The two guardian spirit poles that first greet you at Gwanryongsa Temple.
A better look at the male guardian spirit poles on the left.
A look up at the bell pavilion that protrudes forth from the front facade of Gwanryongsa Temple.
And the ancient looking Dharma drum that resides inside of the bell pavilion.
The stone archway that greets you to the temple grounds.
A beautiful look at the main hall and surrounding Hwawangsan mountains in the background.
And sitting on the altar is this triad of Buddha and Bodhisattvas. In the centre is Seokgamoni-bul (The Historical Buddha), and he’s flanked by Amita-bul (The Buddha of the Western Paradise) to the right and Yaksayore-bul (The Medicine Buddha) to the left.
The gorgeous Gwanseeum-bosal (The Bodhisattva of Compassion) behind the main altar.
The Myeongbu-jeon hall to the left of the main hall.
Inside sits a stately Jijang-bosal (The Bodhisattva of the Afterlife) and the ten accompanying Kings of the Underworld.
The oldest building at the temple is the Yaksa-jeon. It dates back to the 15th century.
At the rear of this hall is this fading floral mural.
And inside of the Yaksa-jeon hall is a stone statue of Yaksyore-bul (The Medicine Buddha).
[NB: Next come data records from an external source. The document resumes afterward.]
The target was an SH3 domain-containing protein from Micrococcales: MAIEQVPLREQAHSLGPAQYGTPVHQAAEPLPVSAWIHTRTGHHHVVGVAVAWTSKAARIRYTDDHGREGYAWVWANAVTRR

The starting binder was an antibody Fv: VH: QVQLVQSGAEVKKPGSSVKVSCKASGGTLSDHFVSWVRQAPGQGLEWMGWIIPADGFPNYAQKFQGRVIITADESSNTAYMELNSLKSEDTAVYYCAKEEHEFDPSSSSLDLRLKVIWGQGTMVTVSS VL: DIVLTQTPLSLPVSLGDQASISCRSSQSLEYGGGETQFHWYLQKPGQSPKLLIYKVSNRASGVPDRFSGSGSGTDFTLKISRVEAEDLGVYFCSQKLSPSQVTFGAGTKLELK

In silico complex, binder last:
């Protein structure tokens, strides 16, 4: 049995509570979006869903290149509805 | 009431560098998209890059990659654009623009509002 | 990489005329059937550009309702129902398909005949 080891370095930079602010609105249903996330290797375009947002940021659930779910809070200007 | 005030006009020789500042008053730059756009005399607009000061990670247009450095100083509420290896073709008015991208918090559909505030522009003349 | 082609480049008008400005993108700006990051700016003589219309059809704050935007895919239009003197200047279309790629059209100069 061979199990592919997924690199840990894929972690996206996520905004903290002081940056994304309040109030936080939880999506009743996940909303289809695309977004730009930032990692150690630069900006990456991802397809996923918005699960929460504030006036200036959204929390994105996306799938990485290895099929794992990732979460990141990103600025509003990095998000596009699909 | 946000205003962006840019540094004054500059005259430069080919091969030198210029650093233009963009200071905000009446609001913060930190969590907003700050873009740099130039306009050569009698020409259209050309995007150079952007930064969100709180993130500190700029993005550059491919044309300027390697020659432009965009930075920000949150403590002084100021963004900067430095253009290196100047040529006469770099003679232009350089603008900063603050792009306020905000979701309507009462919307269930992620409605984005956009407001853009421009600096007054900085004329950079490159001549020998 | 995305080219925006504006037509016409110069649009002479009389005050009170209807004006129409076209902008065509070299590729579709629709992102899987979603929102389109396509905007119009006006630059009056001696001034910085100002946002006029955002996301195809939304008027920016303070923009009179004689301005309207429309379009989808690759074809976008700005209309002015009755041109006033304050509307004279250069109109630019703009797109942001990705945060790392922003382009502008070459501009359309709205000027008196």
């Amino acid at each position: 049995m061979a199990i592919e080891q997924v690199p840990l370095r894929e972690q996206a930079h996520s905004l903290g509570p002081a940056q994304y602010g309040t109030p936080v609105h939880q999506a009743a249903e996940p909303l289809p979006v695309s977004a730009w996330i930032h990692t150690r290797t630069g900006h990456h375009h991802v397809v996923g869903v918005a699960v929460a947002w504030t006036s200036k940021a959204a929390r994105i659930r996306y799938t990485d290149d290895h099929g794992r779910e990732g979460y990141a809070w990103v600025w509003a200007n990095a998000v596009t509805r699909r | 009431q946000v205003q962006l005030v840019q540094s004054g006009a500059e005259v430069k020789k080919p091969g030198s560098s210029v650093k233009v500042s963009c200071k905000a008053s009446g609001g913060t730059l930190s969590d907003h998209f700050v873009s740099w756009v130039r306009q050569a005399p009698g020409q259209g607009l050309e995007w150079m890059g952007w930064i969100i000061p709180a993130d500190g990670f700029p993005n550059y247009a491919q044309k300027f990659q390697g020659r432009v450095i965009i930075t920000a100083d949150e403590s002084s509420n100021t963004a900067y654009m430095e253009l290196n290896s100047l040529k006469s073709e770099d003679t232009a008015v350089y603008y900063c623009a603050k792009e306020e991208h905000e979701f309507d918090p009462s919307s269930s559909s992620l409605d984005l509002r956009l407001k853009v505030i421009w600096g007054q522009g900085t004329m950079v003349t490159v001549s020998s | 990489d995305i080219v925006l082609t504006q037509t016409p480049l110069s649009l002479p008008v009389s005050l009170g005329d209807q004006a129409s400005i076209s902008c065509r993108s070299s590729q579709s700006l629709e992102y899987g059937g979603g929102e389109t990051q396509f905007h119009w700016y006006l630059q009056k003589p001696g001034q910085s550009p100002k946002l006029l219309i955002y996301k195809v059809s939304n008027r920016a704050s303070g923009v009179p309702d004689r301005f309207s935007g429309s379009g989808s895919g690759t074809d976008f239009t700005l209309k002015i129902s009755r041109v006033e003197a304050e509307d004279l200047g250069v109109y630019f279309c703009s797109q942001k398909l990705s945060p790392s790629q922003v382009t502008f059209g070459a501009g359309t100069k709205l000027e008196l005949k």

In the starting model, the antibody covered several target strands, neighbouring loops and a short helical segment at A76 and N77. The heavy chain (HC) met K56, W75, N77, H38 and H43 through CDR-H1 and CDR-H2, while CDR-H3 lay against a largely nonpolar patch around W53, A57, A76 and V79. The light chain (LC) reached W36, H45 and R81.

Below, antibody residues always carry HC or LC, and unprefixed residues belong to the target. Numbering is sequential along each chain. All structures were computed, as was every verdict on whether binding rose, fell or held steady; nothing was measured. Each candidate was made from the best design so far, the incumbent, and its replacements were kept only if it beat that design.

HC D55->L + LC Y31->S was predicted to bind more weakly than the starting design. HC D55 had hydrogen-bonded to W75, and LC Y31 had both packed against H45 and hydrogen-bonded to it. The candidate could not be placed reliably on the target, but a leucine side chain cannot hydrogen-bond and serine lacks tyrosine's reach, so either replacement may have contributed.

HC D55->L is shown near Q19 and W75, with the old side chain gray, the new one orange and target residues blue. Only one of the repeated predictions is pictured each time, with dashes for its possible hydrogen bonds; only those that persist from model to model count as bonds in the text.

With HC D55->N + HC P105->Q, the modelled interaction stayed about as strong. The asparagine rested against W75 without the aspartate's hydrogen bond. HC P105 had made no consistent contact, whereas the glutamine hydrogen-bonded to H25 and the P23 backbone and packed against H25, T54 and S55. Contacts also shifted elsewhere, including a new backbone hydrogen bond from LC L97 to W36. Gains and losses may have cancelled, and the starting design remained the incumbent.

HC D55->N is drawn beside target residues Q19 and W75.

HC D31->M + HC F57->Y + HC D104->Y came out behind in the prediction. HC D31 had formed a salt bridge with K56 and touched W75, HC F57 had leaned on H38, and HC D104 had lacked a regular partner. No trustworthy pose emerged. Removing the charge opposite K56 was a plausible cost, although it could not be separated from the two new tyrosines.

The statue dates back to the 8th century.
On the left side of the interior wall inside of the Yaksa-jeon is this older looking mural of a hummingbird.
A nice little picture of one of the dragon zodiac statue next to the watering hole at the temple.
The shrine hall dedicated to Yongwang (The Dragon King) and Chilseong (The Seven Stars).
Without a doubt, the Yongwang mural is perhaps one of the fiercest and best looking in all of Korea.
The diminutive shaman shrine hall dedicated to San shin (The Mountain Spirit) on the left and Dokseong (The Recluse) on the right.
The San shin painting inside of this shrine hall is one of the more unique ones I’ve seen.
The altar inside of the Nahan-jeon hall with Seokgamoni-bul (The Historical Buddha) in the centre. He’s flanked by Jaehwagara-bosal (The Past Bodhisattva) to his left and Mireuk-bosal (The Future Bodhisattva) to the right.
An older looking budo that dates back to the early Joseon Period (1392-1910).